Exercise instructions —
Reproduce the records word for word, from the first line to the line containing "This is the".

The input —
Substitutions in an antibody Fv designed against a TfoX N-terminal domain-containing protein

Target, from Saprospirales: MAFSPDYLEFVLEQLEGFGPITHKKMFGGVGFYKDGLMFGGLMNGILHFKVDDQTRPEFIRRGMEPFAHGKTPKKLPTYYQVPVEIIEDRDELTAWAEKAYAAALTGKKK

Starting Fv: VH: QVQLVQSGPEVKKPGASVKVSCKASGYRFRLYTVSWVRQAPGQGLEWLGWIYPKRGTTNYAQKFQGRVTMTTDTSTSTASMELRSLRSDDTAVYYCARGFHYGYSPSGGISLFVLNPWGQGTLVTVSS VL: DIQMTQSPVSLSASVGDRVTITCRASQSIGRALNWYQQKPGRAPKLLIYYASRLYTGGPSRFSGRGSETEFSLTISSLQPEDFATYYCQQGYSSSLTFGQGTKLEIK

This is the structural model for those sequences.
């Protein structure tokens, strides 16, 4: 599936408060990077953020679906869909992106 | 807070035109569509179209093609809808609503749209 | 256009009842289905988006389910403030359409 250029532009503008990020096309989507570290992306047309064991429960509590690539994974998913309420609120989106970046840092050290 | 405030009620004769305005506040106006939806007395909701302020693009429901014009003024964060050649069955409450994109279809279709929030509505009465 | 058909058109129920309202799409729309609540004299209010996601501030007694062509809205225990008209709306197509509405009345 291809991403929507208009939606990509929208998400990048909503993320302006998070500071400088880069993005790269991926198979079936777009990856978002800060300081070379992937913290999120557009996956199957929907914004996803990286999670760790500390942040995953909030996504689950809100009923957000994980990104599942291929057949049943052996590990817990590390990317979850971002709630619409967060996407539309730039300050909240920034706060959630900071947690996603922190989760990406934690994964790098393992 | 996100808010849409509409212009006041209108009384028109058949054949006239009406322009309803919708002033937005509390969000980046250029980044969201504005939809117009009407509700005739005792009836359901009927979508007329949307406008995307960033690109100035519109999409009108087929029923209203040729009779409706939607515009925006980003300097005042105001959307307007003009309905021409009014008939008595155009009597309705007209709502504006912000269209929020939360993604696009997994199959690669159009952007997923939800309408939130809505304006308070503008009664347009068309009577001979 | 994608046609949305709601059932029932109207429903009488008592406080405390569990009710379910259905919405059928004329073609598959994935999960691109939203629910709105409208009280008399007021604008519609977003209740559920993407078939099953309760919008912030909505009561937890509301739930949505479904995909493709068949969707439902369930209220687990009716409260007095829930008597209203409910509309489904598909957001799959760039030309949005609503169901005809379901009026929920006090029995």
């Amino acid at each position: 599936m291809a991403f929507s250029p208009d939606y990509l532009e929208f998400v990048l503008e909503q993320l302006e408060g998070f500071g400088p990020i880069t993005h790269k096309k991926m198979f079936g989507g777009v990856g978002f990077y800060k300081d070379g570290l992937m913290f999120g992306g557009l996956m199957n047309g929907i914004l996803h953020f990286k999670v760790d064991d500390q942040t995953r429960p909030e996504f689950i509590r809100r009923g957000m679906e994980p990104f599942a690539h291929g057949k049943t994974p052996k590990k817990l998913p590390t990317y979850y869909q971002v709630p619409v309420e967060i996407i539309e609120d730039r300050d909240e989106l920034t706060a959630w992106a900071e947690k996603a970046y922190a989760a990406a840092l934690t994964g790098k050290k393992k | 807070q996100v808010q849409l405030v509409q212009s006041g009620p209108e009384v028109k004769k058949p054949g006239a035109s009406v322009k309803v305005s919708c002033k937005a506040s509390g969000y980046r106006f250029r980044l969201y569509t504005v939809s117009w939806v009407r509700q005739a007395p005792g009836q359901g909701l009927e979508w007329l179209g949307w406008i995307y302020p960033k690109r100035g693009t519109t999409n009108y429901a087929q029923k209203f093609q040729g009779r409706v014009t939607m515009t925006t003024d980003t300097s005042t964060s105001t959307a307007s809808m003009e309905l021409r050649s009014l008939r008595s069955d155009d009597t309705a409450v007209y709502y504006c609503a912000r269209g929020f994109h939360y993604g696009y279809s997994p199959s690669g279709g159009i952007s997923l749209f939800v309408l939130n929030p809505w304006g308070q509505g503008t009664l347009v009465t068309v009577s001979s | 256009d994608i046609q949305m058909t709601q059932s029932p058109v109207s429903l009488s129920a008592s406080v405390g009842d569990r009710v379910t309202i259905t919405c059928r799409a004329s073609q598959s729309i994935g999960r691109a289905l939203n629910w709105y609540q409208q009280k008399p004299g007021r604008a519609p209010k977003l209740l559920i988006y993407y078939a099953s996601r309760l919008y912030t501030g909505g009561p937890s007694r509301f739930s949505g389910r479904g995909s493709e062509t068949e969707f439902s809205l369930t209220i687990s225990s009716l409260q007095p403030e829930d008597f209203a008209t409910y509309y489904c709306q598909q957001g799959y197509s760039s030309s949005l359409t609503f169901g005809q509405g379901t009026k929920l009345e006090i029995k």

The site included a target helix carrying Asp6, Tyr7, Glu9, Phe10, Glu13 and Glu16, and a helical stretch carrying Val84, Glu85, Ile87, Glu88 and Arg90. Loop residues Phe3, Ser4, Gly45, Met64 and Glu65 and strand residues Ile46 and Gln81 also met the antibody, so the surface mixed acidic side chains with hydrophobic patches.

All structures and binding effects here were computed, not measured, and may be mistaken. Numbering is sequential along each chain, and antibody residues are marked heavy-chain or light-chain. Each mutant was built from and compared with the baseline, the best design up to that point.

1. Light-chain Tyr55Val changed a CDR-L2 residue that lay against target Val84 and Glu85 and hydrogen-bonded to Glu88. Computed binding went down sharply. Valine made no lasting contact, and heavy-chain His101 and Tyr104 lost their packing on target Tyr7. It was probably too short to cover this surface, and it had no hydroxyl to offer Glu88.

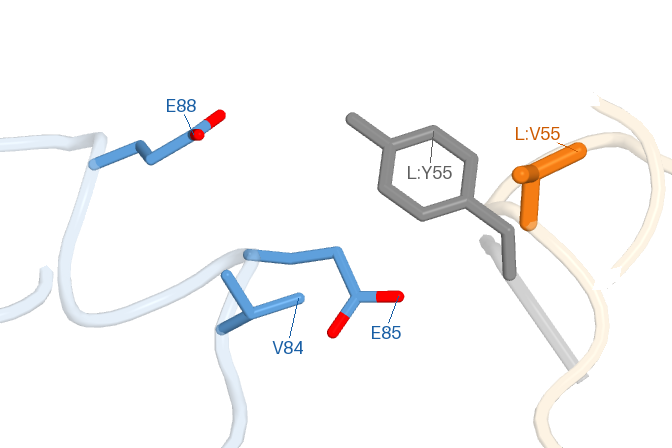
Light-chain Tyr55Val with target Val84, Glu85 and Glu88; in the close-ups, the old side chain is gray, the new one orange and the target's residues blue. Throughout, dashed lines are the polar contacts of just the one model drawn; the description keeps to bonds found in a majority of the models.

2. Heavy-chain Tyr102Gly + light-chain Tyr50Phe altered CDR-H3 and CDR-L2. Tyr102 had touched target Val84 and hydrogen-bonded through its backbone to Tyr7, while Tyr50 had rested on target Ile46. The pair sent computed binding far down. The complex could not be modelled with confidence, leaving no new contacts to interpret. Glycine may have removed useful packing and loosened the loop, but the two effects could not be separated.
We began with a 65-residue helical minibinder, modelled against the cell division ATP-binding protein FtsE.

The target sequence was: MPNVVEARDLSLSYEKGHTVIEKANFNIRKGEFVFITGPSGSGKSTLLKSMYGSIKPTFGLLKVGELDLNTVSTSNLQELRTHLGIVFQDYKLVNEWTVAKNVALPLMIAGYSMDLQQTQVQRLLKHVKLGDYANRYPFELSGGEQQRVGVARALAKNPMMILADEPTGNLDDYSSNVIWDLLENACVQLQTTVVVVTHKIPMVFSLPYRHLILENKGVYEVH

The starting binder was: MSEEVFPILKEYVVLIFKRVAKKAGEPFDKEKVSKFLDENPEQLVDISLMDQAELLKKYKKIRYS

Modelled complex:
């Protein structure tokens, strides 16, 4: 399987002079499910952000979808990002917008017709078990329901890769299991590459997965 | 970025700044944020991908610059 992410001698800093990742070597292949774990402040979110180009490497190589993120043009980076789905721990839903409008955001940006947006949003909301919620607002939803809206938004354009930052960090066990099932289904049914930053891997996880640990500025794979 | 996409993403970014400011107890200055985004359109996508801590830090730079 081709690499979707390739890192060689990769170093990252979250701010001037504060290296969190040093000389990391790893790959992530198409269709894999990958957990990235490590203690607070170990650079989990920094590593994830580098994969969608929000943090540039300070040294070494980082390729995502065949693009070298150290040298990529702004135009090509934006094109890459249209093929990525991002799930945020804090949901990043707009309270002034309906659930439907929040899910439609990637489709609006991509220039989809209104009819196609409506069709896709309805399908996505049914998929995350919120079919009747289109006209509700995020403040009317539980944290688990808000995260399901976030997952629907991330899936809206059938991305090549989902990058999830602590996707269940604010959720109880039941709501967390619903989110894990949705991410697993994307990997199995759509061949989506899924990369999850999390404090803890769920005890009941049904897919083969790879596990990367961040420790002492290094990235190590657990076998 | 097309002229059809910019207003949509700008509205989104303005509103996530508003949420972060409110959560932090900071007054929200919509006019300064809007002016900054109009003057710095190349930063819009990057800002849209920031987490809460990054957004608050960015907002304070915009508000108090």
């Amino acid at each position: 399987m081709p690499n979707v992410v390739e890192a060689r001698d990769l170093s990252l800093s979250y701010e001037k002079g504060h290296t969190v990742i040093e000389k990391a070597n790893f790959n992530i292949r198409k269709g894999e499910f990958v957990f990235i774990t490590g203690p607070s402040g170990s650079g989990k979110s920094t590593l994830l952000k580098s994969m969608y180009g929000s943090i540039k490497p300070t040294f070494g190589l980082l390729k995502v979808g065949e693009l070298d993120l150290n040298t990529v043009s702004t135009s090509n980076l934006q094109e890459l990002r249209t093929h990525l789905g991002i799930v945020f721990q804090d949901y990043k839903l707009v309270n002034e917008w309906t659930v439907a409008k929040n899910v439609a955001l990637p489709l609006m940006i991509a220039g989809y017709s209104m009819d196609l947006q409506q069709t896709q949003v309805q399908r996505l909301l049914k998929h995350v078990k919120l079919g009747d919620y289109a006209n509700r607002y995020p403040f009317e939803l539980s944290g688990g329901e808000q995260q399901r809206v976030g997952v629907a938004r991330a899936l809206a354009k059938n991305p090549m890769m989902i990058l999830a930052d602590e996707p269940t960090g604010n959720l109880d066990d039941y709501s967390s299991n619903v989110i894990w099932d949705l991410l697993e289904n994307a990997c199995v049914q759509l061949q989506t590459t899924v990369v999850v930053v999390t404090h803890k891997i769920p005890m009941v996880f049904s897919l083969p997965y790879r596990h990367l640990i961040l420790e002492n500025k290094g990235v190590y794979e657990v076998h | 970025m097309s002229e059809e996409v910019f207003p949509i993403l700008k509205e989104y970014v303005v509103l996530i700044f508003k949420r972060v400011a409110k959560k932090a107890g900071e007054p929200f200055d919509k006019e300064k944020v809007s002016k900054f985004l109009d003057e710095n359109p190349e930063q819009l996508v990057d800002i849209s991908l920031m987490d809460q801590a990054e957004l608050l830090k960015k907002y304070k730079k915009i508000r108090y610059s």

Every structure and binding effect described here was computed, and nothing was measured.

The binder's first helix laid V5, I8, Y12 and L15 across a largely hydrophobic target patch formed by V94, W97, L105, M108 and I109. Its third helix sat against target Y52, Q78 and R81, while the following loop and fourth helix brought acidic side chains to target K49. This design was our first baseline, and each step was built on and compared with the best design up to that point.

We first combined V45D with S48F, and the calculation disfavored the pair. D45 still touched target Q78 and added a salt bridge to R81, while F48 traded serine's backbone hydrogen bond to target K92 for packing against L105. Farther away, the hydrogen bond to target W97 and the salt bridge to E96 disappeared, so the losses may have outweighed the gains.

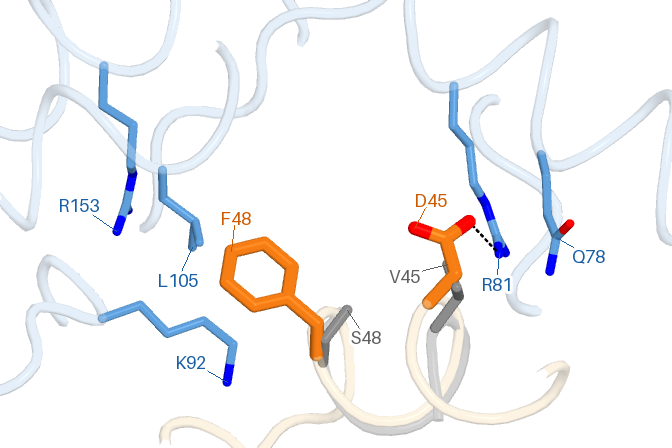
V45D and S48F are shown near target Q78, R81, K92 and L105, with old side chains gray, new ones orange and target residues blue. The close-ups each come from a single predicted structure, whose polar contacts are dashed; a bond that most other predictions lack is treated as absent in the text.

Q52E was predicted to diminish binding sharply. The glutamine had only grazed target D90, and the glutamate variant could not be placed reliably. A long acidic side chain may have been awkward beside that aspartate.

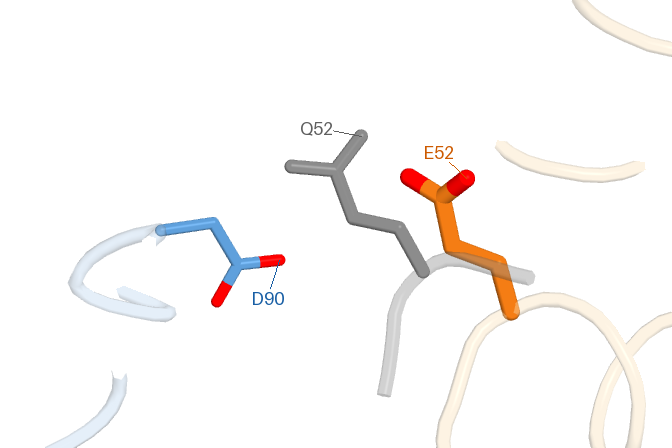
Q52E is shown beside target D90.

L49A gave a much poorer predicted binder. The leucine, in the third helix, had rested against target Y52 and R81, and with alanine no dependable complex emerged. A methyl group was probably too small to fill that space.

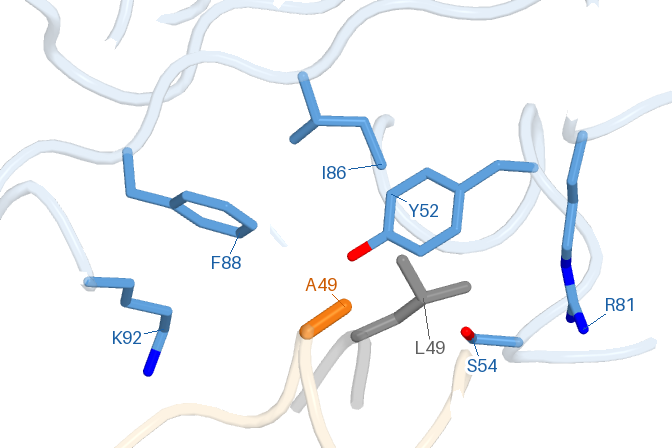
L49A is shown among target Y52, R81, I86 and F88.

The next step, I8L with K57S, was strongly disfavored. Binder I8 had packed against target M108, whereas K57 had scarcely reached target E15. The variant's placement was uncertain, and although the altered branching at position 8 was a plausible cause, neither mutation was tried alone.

Task result —
Substitutions in an antibody Fv designed against a TfoX N-terminal domain-containing protein

Target, from Saprospirales: MAFSPDYLEFVLEQLEGFGPITHKKMFGGVGFYKDGLMFGGLMNGILHFKVDDQTRPEFIRRGMEPFAHGKTPKKLPTYYQVPVEIIEDRDELTAWAEKAYAAALTGKKK

Starting Fv: VH: QVQLVQSGPEVKKPGASVKVSCKASGYRFRLYTVSWVRQAPGQGLEWLGWIYPKRGTTNYAQKFQGRVTMTTDTSTSTASMELRSLRSDDTAVYYCARGFHYGYSPSGGISLFVLNPWGQGTLVTVSS VL: DIQMTQSPVSLSASVGDRVTITCRASQSIGRALNWYQQKPGRAPKLLIYYASRLYTGGPSRFSGRGSETEFSLTISSLQPEDFATYYCQQGYSSSLTFGQGTKLEIK

This is the structural model for those sequences.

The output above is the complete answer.